_WORK INSTRUCTION_
Copy each entry below unchanged; the images do not go in the copy.

_RECORDS FOR THIS EXERCISE_

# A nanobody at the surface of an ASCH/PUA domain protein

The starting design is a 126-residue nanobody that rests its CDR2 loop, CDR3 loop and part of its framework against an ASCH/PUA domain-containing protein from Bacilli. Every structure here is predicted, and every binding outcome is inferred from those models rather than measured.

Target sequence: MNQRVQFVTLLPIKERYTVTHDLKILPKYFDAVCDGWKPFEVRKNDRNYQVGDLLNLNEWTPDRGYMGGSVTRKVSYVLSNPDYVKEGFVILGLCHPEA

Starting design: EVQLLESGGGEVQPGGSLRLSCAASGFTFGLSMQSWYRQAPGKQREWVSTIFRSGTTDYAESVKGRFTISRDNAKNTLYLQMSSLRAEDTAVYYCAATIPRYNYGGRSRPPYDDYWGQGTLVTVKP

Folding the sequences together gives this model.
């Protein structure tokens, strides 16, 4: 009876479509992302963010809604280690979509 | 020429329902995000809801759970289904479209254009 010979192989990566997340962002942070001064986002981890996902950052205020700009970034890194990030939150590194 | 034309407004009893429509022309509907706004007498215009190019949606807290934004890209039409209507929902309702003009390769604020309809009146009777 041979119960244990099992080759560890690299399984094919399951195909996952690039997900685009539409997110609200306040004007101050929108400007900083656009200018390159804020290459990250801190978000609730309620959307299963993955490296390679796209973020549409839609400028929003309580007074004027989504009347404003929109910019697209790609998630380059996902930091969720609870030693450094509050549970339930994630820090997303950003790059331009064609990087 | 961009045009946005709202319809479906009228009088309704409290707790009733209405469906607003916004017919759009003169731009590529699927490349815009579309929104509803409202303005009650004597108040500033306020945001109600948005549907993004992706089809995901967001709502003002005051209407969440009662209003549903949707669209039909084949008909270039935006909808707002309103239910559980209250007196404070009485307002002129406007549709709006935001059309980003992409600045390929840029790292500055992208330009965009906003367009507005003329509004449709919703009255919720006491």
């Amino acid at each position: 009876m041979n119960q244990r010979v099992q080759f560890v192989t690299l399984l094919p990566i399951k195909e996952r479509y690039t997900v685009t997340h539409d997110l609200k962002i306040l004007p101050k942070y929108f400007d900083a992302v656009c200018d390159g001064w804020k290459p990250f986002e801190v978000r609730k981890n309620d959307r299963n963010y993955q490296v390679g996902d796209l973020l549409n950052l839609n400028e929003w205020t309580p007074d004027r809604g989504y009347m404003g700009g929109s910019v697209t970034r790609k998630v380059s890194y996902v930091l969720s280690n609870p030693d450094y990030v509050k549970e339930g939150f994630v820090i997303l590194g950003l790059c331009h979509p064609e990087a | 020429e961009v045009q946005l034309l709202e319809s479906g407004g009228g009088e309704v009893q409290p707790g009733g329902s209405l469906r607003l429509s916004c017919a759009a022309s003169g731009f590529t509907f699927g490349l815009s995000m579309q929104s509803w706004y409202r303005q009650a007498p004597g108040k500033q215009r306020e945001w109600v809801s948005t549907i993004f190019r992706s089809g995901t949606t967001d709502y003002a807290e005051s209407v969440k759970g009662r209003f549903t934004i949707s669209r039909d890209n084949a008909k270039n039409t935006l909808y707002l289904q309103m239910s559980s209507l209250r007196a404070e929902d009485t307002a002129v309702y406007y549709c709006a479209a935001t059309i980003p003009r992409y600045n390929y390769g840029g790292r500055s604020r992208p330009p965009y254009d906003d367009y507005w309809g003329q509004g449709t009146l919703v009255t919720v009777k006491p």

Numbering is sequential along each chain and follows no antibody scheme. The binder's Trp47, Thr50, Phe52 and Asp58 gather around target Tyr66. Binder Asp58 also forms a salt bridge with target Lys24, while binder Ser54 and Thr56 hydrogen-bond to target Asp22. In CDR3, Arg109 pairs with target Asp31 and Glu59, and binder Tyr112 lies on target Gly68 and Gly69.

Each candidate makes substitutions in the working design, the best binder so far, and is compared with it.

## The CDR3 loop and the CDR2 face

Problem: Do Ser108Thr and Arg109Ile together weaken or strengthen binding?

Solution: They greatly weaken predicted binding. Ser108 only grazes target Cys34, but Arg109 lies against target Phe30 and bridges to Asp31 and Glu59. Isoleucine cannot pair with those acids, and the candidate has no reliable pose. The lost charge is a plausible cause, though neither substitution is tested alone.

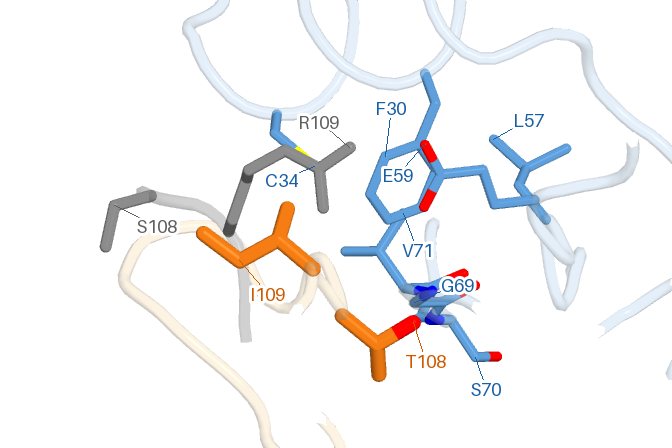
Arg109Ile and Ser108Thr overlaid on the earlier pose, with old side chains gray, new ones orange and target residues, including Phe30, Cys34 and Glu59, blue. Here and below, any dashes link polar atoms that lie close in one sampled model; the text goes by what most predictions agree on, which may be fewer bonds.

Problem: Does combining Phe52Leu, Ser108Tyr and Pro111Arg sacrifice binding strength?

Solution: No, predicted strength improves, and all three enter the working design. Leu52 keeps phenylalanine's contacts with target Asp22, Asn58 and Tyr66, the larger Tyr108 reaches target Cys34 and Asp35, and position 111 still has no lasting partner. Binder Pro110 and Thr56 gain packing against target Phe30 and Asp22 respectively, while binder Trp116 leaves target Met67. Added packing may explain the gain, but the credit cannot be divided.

_RESPONSE AREA_
# A nanobody at the surface of an ASCH/PUA domain protein

The starting design is a 126-residue nanobody that rests its CDR2 loop, CDR3 loop and part of its framework against an ASCH/PUA domain-containing protein from Bacilli. Every structure here is predicted, and every binding outcome is inferred from those models rather than measured.

Target sequence: MNQRVQFVTLLPIKERYTVTHDLKILPKYFDAVCDGWKPFEVRKNDRNYQVGDLLNLNEWTPDRGYMGGSVTRKVSYVLSNPDYVKEGFVILGLCHPEA

Starting design: EVQLLESGGGEVQPGGSLRLSCAASGFTFGLSMQSWYRQAPGKQREWVSTIFRSGTTDYAESVKGRFTISRDNAKNTLYLQMSSLRAEDTAVYYCAATIPRYNYGGRSRPPYDDYWGQGTLVTVKP

Folding the sequences together gives this model.
């Protein structure tokens, strides 16, 4: 009876479509992302963010809604280690979509 | 020429329902995000809801759970289904479209254009 010979192989990566997340962002942070001064986002981890996902950052205020700009970034890194990030939150590194 | 034309407004009893429509022309509907706004007498215009190019949606807290934004890209039409209507929902309702003009390769604020309809009146009777 041979119960244990099992080759560890690299399984094919399951195909996952690039997900685009539409997110609200306040004007101050929108400007900083656009200018390159804020290459990250801190978000609730309620959307299963993955490296390679796209973020549409839609400028929003309580007074004027989504009347404003929109910019697209790609998630380059996902930091969720609870030693450094509050549970339930994630820090997303950003790059331009064609990087 | 961009045009946005709202319809479906009228009088309704409290707790009733209405469906607003916004017919759009003169731009590529699927490349815009579309929104509803409202303005009650004597108040500033306020945001109600948005549907993004992706089809995901967001709502003002005051209407969440009662209003549903949707669209039909084949008909270039935006909808707002309103239910559980209250007196404070009485307002002129406007549709709006935001059309980003992409600045390929840029790292500055992208330009965009906003367009507005003329509004449709919703009255919720006491």
């Amino acid at each position: 009876m041979n119960q244990r010979v099992q080759f560890v192989t690299l399984l094919p990566i399951k195909e996952r479509y690039t997900v685009t997340h539409d997110l609200k962002i306040l004007p101050k942070y929108f400007d900083a992302v656009c200018d390159g001064w804020k290459p990250f986002e801190v978000r609730k981890n309620d959307r299963n963010y993955q490296v390679g996902d796209l973020l549409n950052l839609n400028e929003w205020t309580p007074d004027r809604g989504y009347m404003g700009g929109s910019v697209t970034r790609k998630v380059s890194y996902v930091l969720s280690n609870p030693d450094y990030v509050k549970e339930g939150f994630v820090i997303l590194g950003l790059c331009h979509p064609e990087a | 020429e961009v045009q946005l034309l709202e319809s479906g407004g009228g009088e309704v009893q409290p707790g009733g329902s209405l469906r607003l429509s916004c017919a759009a022309s003169g731009f590529t509907f699927g490349l815009s995000m579309q929104s509803w706004y409202r303005q009650a007498p004597g108040k500033q215009r306020e945001w109600v809801s948005t549907i993004f190019r992706s089809g995901t949606t967001d709502y003002a807290e005051s209407v969440k759970g009662r209003f549903t934004i949707s669209r039909d890209n084949a008909k270039n039409t935006l909808y707002l289904q309103m239910s559980s209507l209250r007196a404070e929902d009485t307002a002129v309702y406007y549709c709006a479209a935001t059309i980003p003009r992409y600045n390929y390769g840029g790292r500055s604020r992208p330009p965009y254009d906003d367009y507005w309809g003329q509004g449709t009146l919703v009255t919720v009777k006491p």

Numbering is sequential along each chain and follows no antibody scheme. The binder's Trp47, Thr50, Phe52 and Asp58 gather around target Tyr66. Binder Asp58 also forms a salt bridge with target Lys24, while binder Ser54 and Thr56 hydrogen-bond to target Asp22. In CDR3, Arg109 pairs with target Asp31 and Glu59, and binder Tyr112 lies on target Gly68 and Gly69.

Each candidate makes substitutions in the working design, the best binder so far, and is compared with it.

## The CDR3 loop and the CDR2 face

Problem: Do Ser108Thr and Arg109Ile together weaken or strengthen binding?

Solution: They greatly weaken predicted binding. Ser108 only grazes target Cys34, but Arg109 lies against target Phe30 and bridges to Asp31 and Glu59. Isoleucine cannot pair with those acids, and the candidate has no reliable pose. The lost charge is a plausible cause, though neither substitution is tested alone.

Arg109Ile and Ser108Thr overlaid on the earlier pose, with old side chains gray, new ones orange and target residues, including Phe30, Cys34 and Glu59, blue. Here and below, any dashes link polar atoms that lie close in one sampled model; the text goes by what most predictions agree on, which may be fewer bonds.

Problem: Does combining Phe52Leu, Ser108Tyr and Pro111Arg sacrifice binding strength?

Solution: No, predicted strength improves, and all three enter the working design. Leu52 keeps phenylalanine's contacts with target Asp22, Asn58 and Tyr66, the larger Tyr108 reaches target Cys34 and Asp35, and position 111 still has no lasting partner. Binder Pro110 and Thr56 gain packing against target Phe30 and Asp22 respectively, while binder Trp116 leaves target Met67. Added packing may explain the gain, but the credit cannot be divided.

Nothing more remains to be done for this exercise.